终于有人发现了三个教练,于是在一片不太整齐的问号声中,围在电视机前的一圈人赶紧散开。年轻队员都到会议室的后排寻找座位各自坐下,高劲松就拿了布准备把电视机上的涂鸦都抹掉——李晓林的绘画实在是不怎么样。可助理教练拦住了他,并且想把李晓林叫过来,再探讨一下。助理觉得,李晓林刚才的那番话,对他这个当教练的人也很有启发,就象有人蓦然间在他面前把一扇窗户推开了一条缝,他陡然间才发现,原来窗外竟然还有另外的一番天地。这个发现让他心痒难忍,他得让李晓林这个始作俑者再把这扇窗户再撑开一些,好让他仔细地打量和观察那别然不同的世界。可他的美好愿望没能实现,李晓林先一步找到了言良成,并且把言良成拉扯到了一边嘀咕着什么。
“言指导,这个,我……”李晓林抓耳挠腮手脚似乎都找不到地方放,吞吞吐吐地说不出一句囫囵话。“您能不能,……能不能把我那张假条,这个……还给我?”
言良成惊诧地问道:“换给你?怎么了?你怎么现在突然想把它拿回去?”
李晓林巴咂了好几下嘴,又抿了抿干涩的嘴唇,最终横了一条心,说道:“那假条是我逼着队医开给我的。我……在这个事情上撒了谎。”
“假条我可以还给你,但是这场比赛你还是不能上场。”言良成瞥见已经有队员陆陆续续地走进会议室,于是马上结束了这次谈话。“原因你肯定知道,所以我就不说了。”说完他就走回了会议室的主席台,并且让高劲松把电视机屏幕擦干净也下去找位置坐好。

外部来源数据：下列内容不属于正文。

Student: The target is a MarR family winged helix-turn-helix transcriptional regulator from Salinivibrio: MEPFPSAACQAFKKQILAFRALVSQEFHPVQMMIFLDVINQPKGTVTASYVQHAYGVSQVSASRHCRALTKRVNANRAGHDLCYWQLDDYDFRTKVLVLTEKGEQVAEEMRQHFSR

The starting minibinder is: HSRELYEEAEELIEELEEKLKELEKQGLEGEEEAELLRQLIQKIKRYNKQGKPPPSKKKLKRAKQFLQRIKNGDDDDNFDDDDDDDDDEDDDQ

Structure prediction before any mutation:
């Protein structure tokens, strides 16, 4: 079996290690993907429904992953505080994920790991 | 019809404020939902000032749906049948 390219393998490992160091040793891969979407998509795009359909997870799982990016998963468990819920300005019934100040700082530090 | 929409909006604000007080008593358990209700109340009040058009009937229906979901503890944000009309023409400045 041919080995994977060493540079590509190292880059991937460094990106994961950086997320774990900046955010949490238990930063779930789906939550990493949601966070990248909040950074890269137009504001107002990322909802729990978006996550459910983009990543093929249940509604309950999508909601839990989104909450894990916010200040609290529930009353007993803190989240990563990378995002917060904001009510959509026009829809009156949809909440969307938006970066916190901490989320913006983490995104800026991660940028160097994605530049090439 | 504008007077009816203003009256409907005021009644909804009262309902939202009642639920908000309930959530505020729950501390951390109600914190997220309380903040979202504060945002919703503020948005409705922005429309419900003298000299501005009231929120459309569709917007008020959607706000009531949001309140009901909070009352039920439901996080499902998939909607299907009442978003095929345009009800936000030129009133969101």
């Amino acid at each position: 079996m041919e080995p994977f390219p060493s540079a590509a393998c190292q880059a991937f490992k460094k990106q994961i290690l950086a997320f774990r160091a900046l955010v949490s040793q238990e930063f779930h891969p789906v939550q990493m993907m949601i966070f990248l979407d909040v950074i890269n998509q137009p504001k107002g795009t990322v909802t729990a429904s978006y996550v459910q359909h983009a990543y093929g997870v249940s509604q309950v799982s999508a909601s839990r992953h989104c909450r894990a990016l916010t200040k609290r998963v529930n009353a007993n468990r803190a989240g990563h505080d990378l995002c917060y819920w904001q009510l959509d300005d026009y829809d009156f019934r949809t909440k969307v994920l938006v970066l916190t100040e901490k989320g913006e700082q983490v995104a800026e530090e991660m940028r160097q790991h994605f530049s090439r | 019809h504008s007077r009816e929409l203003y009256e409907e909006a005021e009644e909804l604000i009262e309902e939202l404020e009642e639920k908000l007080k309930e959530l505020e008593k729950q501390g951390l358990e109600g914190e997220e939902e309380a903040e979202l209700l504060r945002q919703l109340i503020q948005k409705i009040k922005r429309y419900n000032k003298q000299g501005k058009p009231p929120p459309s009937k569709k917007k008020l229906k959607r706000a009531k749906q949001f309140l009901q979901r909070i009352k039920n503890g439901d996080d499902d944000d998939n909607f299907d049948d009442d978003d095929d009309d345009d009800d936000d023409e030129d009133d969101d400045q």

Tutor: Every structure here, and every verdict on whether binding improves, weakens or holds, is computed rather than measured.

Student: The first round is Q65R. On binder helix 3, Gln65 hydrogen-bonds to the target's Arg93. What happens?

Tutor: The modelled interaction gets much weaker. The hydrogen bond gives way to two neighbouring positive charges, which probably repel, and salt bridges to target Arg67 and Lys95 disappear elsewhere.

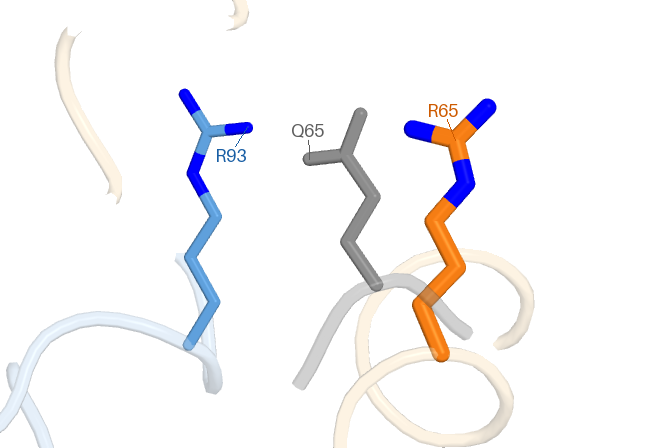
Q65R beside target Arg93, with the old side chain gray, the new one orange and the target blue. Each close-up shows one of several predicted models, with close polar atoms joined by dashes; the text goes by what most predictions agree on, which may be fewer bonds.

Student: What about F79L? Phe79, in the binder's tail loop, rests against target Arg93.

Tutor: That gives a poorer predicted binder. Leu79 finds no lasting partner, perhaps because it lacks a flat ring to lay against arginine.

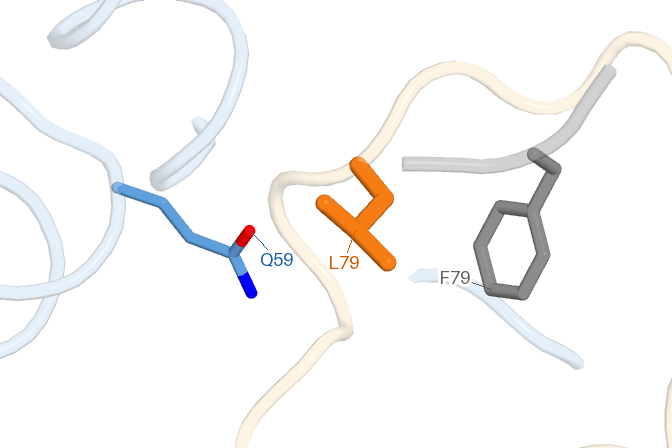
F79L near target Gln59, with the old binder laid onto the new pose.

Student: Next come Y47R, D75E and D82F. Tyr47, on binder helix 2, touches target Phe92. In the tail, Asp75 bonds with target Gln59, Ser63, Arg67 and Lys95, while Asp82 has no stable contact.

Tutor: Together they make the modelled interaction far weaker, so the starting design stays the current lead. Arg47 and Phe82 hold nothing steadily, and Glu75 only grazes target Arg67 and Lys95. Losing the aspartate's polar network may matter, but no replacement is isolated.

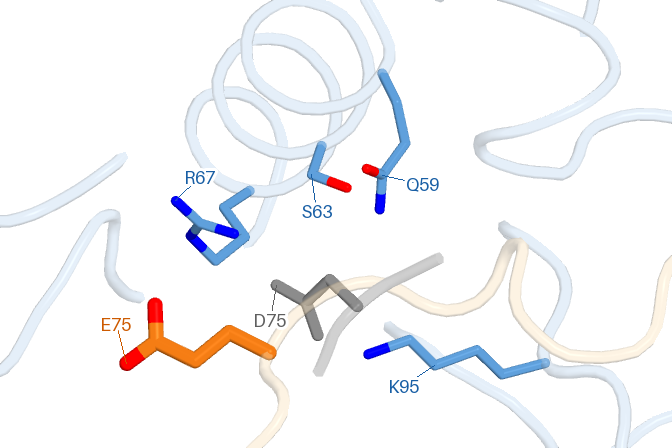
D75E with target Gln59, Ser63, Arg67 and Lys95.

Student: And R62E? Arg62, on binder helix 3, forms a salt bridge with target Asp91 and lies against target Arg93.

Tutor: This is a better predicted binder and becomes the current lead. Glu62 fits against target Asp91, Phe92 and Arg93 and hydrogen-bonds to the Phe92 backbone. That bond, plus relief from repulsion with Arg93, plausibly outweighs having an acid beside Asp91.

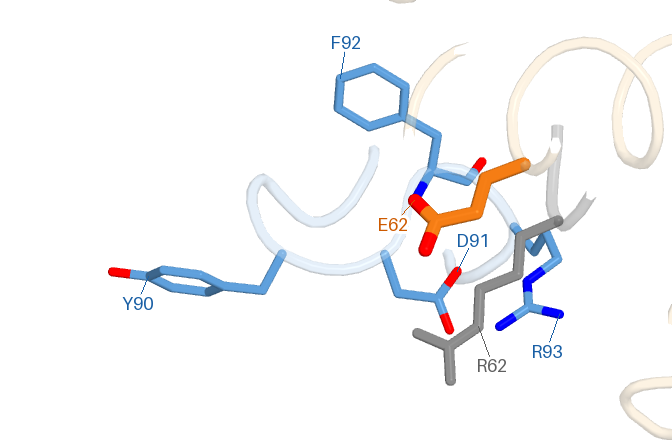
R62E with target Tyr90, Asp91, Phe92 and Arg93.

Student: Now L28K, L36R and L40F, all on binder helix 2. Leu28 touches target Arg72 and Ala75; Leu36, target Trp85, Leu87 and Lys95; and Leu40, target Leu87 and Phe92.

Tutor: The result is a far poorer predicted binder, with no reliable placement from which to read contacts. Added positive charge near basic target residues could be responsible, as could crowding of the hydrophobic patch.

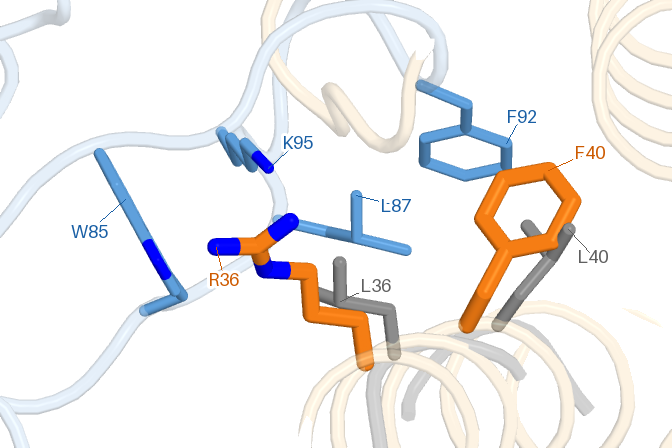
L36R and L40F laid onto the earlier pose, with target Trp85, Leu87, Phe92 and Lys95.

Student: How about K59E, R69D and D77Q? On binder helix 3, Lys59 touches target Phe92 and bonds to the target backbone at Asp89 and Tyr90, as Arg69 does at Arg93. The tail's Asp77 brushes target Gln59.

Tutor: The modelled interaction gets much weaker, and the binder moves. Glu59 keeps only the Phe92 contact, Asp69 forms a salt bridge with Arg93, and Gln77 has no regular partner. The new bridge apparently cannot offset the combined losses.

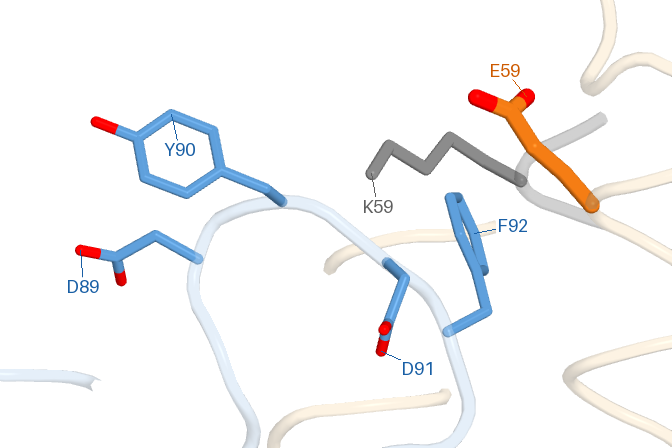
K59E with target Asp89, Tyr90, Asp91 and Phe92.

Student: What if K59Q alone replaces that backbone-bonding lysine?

会议开始后言良成只字没提昨天比赛的事,也没责问那些昨天比赛里犯错经验今天又这病那伤的队员,噼里啪啦几句话就把星期天比赛的战术要点说完,然后就宣布参加比赛的十八人大名单。这个通常要进行一个半小时左右的赛前预备会,今天只进行了不到二十分钟,这让那些存心要借会议时间过久影响休息的理由闹事的队员异常失望。但是他们也没有办法,他们总不好主动提出要求会议延长时间吧?只好悻悻地带着恼恨灰溜溜地回宿舍。总经理吴兴光的话更是让他们恨得心痒痒,星期天下午他们只能呆在基地里,谁要是敢踏出基地大门一步,谁就等着接受俱乐部的处罚!

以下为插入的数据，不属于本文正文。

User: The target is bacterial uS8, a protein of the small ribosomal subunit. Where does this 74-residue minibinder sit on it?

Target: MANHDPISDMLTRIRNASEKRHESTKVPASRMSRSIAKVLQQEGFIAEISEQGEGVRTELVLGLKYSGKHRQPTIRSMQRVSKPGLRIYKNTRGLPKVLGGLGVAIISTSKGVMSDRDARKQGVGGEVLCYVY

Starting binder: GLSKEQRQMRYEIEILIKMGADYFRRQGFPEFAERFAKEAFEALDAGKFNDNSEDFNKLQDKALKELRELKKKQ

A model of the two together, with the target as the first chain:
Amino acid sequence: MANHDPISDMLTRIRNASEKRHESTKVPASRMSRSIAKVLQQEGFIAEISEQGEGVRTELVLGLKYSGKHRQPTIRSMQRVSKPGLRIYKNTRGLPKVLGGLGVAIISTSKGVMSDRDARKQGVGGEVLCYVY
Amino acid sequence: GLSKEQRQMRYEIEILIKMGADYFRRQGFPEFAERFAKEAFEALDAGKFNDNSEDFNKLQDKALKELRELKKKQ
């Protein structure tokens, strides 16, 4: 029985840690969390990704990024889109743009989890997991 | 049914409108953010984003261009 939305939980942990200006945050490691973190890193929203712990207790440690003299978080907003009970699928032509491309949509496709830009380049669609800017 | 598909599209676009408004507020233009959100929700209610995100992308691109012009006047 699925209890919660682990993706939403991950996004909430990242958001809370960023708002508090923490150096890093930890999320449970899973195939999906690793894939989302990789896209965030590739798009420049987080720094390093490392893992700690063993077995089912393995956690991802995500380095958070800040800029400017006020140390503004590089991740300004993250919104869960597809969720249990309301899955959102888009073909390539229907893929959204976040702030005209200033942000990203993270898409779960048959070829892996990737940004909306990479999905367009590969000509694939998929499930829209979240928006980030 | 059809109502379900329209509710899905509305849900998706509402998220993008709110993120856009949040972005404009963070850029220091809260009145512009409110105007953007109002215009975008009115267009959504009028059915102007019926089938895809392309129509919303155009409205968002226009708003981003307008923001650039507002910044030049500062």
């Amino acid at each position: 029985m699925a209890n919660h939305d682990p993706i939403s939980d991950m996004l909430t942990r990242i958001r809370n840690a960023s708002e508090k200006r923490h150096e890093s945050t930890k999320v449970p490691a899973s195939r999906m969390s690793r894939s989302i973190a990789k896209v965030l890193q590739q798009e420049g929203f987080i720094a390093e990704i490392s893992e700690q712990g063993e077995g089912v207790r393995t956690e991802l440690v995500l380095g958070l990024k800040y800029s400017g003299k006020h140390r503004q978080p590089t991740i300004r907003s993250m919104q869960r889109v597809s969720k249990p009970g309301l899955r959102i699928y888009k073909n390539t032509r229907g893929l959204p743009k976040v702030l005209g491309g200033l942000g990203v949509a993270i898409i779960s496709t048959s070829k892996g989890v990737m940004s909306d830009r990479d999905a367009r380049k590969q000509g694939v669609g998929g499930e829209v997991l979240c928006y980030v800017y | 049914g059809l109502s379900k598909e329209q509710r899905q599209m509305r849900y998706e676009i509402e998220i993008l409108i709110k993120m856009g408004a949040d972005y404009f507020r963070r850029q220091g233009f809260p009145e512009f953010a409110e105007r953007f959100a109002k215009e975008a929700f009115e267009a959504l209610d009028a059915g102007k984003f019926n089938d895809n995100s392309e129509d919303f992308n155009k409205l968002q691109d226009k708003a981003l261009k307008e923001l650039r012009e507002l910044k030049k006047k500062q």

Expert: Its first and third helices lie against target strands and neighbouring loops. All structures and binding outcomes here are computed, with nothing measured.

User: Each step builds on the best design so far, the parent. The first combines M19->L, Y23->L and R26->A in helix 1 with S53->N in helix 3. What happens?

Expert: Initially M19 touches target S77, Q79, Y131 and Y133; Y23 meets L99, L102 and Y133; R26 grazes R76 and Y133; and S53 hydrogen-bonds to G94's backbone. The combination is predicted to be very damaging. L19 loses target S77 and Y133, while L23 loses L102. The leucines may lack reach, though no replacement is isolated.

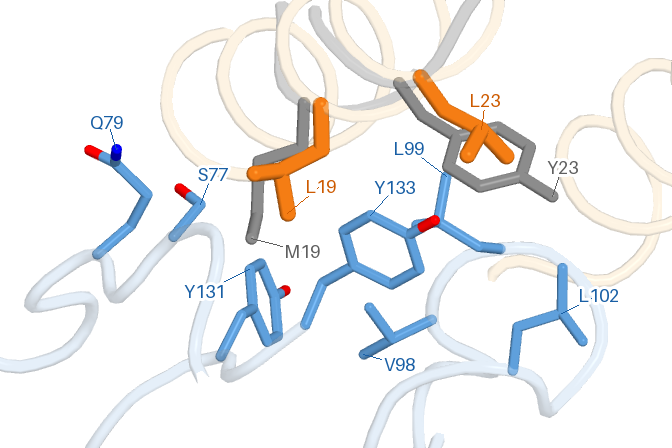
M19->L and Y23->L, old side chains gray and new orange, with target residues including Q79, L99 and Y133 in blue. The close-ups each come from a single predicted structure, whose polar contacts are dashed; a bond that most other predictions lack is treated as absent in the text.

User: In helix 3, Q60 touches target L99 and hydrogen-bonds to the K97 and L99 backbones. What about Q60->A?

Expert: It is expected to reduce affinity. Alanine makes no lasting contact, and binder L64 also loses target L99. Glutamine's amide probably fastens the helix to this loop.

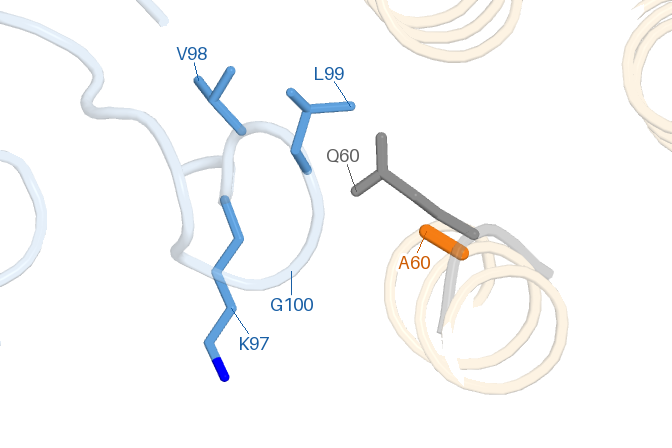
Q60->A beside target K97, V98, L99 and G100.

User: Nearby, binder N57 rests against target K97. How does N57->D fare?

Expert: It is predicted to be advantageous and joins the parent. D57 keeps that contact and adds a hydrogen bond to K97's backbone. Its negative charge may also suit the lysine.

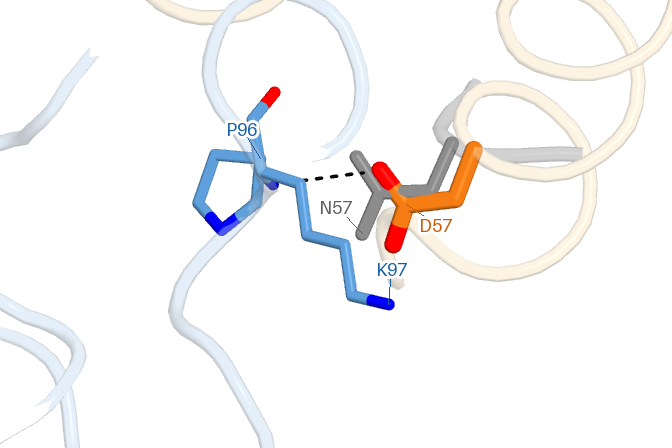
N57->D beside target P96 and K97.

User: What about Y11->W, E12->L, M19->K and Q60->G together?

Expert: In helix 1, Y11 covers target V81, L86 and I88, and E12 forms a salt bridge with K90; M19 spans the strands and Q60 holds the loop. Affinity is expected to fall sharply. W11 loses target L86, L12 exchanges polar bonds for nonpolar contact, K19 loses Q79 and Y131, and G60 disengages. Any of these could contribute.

虽然谁都没把吴总经理的狠话放在心上,但是被这席话扫去的面子却更让他们恼怒。可他们也只能是恼怒而已,因为言良成已经说得清清楚楚,既然有伤病,那么就得好好休息,可以不训练,但是也不许出基地大门,不然就等着俱乐部的处分。
言良成说这话时的语气和神态都表明,这一回他绝对不是开玩笑。俱乐部也私下警告过他们,谁要敢在这个时候再乱说话再挑头闹事,那么,“吴某人虽然只杀过鸡,但是也一样会杀猴。”